▶ What to work on
Using the records below, repeat exactly the lines from the one holding "Starting minibinder, 74" through the one holding "16, 4: 797989929204996993993870605090291999", both ends included, and no others.

▶ Provided records

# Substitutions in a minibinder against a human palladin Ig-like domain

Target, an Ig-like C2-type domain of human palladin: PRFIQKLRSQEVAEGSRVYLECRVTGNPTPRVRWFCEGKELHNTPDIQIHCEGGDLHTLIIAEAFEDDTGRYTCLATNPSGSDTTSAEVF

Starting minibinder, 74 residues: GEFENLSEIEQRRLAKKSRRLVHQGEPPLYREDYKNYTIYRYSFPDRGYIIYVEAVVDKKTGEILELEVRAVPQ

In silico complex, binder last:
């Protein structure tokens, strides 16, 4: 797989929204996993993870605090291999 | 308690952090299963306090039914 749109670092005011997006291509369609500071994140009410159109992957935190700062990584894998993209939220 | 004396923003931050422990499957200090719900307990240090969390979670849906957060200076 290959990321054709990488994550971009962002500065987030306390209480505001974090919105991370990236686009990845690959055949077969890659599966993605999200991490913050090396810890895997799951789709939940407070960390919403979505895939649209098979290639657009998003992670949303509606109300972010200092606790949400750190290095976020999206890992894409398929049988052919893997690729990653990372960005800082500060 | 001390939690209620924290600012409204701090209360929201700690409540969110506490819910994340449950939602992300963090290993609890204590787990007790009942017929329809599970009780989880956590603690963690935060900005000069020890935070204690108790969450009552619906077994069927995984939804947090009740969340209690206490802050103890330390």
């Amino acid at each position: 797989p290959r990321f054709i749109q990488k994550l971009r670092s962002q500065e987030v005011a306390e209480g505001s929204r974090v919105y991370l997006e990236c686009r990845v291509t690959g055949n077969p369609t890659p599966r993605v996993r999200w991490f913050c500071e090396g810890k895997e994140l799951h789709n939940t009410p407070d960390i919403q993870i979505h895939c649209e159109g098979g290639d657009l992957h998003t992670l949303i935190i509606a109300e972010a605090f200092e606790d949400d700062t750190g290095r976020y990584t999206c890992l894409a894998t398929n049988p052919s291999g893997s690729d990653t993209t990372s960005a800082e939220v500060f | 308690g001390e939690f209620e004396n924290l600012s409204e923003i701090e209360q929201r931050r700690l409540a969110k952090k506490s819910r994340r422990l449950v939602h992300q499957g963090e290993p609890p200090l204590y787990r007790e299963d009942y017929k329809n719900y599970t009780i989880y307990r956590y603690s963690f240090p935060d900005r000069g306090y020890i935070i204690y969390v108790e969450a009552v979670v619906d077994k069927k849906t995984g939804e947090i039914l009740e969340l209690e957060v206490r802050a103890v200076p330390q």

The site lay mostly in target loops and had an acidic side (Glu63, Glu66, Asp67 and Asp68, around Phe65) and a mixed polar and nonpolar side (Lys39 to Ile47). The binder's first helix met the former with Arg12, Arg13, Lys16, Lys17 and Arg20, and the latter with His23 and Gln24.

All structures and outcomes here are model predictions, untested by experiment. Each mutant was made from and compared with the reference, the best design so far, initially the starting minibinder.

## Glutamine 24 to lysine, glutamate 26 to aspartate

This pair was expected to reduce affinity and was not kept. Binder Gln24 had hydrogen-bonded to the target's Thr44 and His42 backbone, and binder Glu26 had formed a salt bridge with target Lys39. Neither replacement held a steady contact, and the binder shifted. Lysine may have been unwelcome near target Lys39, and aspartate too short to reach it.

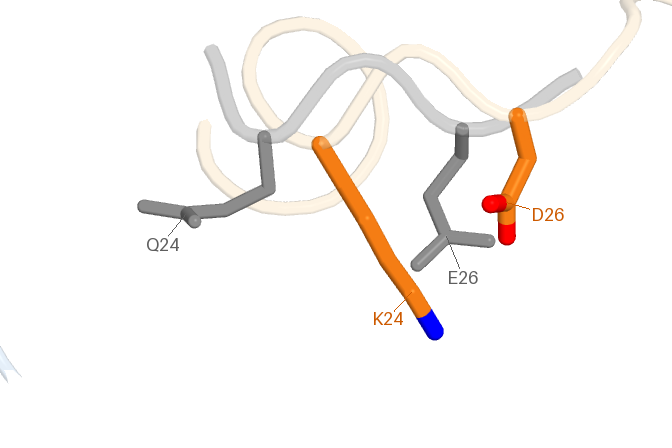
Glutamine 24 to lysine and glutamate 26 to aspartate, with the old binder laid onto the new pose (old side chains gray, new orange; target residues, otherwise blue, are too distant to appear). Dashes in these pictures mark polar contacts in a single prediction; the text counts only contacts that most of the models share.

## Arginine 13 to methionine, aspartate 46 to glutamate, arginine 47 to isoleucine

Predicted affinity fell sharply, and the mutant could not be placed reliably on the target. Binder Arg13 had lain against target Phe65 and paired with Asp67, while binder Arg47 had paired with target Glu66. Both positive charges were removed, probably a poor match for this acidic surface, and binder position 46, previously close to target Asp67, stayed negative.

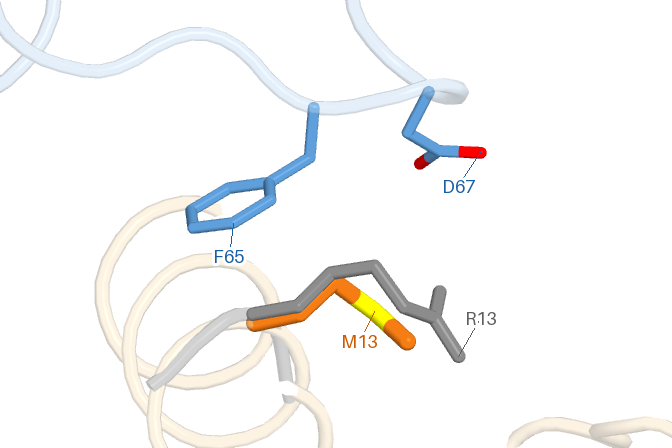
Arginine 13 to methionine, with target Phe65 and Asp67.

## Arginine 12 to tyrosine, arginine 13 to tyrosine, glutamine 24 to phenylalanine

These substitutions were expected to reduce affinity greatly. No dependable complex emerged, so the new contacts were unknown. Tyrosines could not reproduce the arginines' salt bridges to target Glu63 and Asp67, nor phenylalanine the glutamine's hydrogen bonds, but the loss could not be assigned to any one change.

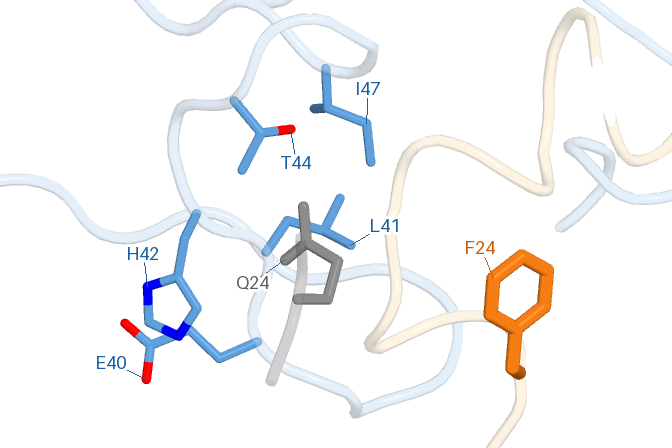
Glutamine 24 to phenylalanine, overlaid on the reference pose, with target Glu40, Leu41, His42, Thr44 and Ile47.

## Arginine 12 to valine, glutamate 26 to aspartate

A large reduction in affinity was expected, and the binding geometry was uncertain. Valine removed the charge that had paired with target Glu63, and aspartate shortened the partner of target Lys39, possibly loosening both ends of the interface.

---

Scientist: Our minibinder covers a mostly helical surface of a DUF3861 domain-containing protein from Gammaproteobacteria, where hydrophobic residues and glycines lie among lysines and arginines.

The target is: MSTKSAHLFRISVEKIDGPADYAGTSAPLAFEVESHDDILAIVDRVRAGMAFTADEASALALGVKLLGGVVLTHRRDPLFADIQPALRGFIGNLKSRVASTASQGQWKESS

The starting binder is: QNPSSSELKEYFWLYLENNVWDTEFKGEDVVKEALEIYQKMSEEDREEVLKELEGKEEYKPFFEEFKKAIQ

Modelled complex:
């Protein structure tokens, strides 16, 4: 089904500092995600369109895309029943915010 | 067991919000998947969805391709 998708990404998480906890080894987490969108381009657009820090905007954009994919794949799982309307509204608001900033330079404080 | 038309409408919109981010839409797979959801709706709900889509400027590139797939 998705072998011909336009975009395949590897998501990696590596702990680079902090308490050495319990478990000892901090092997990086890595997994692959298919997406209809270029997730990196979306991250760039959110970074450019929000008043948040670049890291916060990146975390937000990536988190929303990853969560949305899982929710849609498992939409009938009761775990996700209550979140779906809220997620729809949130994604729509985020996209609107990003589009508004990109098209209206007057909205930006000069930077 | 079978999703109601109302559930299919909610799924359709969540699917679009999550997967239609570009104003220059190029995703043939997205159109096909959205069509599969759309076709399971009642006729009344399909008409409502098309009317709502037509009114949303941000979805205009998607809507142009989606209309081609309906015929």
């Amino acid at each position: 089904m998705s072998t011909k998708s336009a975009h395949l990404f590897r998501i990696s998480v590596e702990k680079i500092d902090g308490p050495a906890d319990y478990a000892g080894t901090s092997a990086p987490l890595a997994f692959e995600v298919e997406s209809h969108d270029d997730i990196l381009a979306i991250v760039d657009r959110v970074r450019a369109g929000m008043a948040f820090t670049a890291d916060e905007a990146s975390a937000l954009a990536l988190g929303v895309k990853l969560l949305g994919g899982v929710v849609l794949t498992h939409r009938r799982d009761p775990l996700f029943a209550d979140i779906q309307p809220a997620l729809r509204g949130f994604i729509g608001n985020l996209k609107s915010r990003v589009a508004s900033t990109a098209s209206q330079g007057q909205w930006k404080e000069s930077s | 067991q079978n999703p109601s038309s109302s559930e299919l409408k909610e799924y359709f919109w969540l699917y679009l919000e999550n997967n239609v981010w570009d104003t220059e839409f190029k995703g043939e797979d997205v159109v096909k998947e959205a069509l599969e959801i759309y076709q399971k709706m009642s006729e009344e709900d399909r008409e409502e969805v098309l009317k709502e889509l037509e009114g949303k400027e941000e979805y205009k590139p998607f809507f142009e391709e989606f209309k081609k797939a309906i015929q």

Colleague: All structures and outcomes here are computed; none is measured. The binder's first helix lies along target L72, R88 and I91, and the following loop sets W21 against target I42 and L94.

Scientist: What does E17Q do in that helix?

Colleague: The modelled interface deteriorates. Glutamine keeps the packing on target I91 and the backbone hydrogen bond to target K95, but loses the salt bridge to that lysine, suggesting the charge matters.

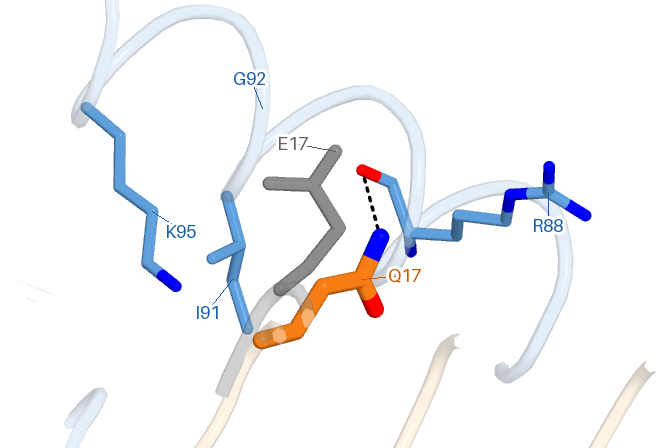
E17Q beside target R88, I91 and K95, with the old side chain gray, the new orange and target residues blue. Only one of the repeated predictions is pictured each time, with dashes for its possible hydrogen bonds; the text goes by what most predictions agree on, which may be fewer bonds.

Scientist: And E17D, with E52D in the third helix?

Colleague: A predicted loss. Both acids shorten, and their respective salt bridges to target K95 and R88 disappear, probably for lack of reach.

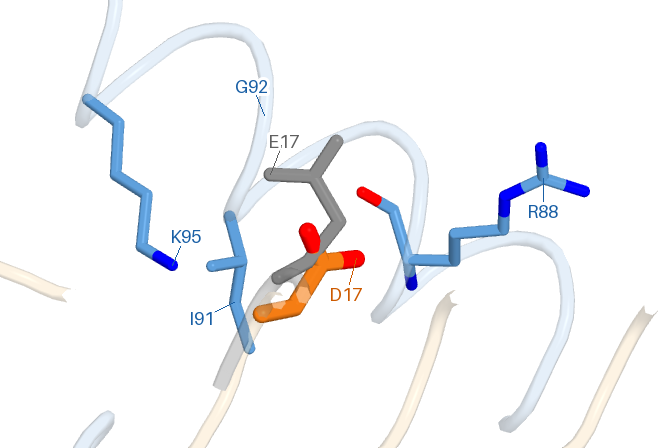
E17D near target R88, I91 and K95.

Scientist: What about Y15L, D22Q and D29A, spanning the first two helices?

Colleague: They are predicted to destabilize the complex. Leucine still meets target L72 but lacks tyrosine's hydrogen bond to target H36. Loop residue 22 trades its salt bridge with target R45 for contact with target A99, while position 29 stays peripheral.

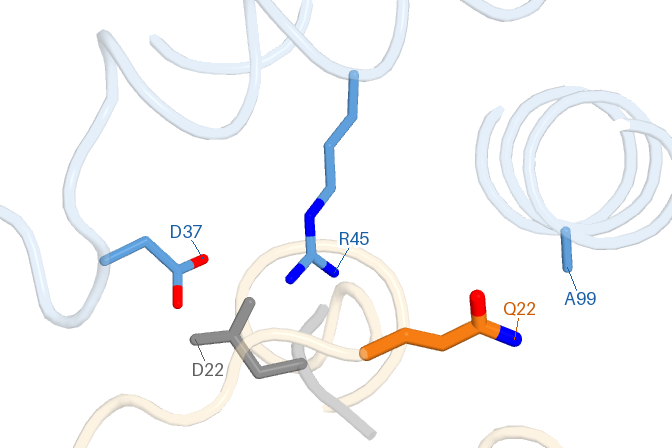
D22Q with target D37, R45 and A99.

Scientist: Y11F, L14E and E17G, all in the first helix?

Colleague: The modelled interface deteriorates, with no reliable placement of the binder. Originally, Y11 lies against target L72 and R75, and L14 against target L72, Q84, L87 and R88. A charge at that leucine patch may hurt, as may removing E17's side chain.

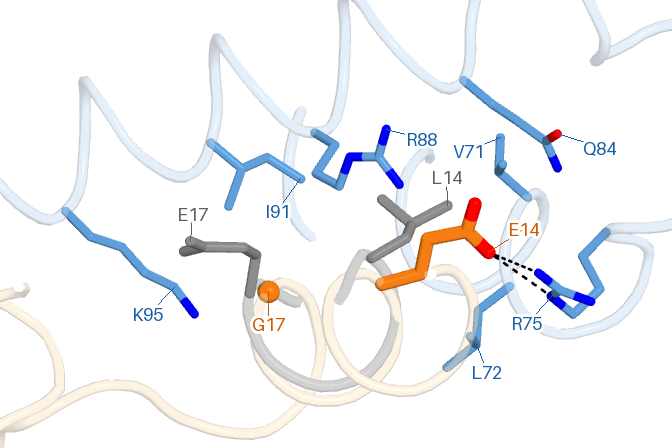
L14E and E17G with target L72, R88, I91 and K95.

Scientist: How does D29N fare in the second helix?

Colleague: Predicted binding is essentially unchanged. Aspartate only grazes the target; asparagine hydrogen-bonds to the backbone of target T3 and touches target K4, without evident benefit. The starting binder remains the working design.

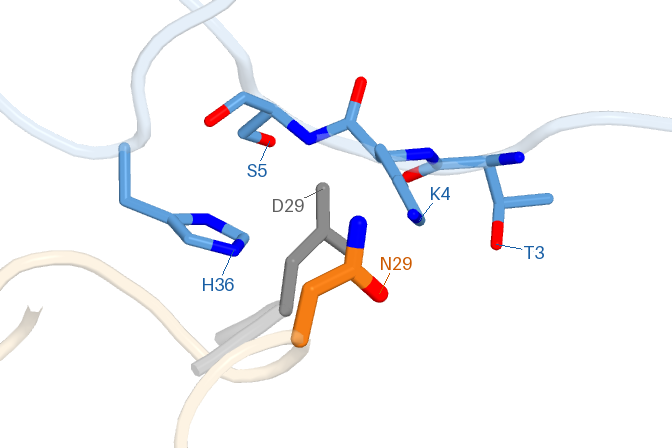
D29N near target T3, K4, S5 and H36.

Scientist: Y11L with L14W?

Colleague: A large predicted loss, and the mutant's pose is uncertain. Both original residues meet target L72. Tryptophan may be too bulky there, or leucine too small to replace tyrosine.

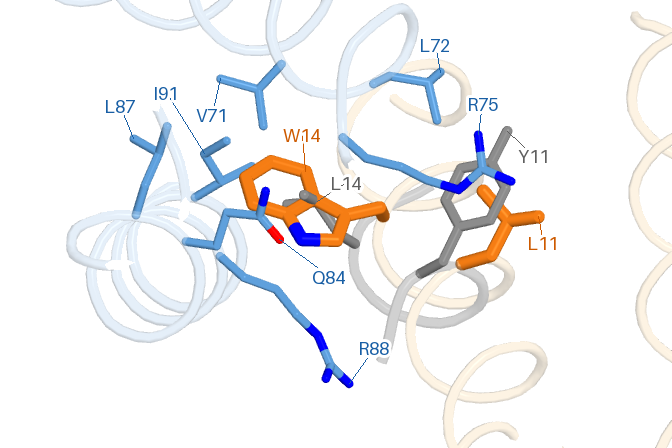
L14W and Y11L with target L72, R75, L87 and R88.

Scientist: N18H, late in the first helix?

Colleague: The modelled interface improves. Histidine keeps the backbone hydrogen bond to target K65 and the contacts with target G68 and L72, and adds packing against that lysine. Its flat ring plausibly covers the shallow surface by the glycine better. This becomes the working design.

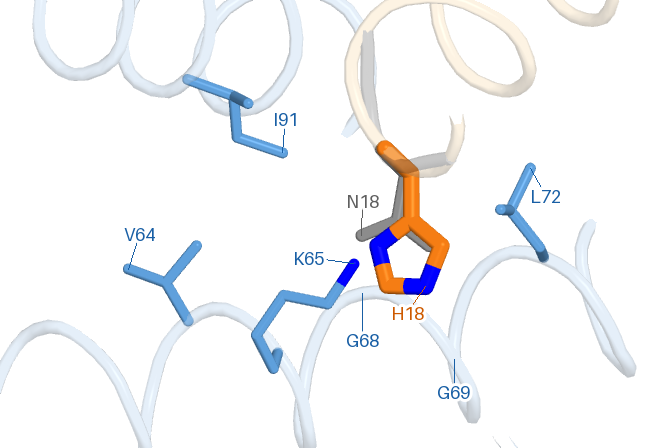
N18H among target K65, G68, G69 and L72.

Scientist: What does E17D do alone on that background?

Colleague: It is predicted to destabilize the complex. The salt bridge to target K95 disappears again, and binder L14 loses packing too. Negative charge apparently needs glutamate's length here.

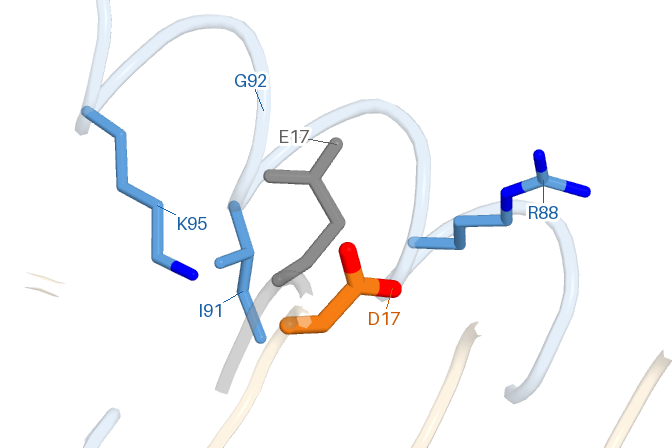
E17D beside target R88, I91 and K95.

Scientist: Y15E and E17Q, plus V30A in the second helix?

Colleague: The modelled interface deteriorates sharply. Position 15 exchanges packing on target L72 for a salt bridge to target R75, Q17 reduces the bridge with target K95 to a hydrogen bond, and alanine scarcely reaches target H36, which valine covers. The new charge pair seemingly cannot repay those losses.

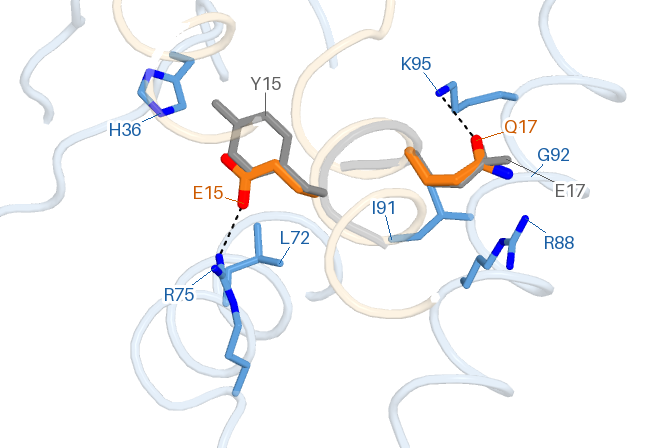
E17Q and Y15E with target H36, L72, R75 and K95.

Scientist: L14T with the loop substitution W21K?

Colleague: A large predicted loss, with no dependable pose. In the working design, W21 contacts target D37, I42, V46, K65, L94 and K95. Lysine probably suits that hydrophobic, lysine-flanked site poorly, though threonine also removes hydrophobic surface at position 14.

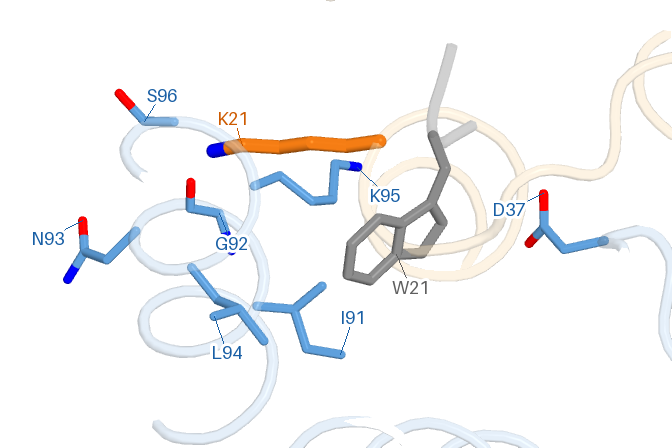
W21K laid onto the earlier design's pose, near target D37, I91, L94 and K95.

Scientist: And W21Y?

▶ Written solution
Starting minibinder, 74 residues: GEFENLSEIEQRRLAKKSRRLVHQGEPPLYREDYKNYTIYRYSFPDRGYIIYVEAVVDKKTGEILELEVRAVPQ

In silico complex, binder last:
């Protein structure tokens, strides 16, 4: 797989929204996993993870605090291999 | 308690952090299963306090039914 749109670092005011997006291509369609500071994140009410159109992957935190700062990584894998993209939220 | 004396923003931050422990499957200090719900307990240090969390979670849906957060200076 290959990321054709990488994550971009962002500065987030306390209480505001974090919105991370990236686009990845690959055949077969890659599966993605999200991490913050090396810890895997799951789709939940407070960390919403979505895939649209098979290639657009998003992670949303509606109300972010200092606790949400750190290095976020999206890992894409398929049988052919893997690729990653990372960005800082500060 | 001390939690209620924290600012409204701090209360929201700690409540969110506490819910994340449950939602992300963090290993609890204590787990007790009942017929329809599970009780989880956590603690963690935060900005000069020890935070204690108790969450009552619906077994069927995984939804947090009740969340209690206490802050103890330390």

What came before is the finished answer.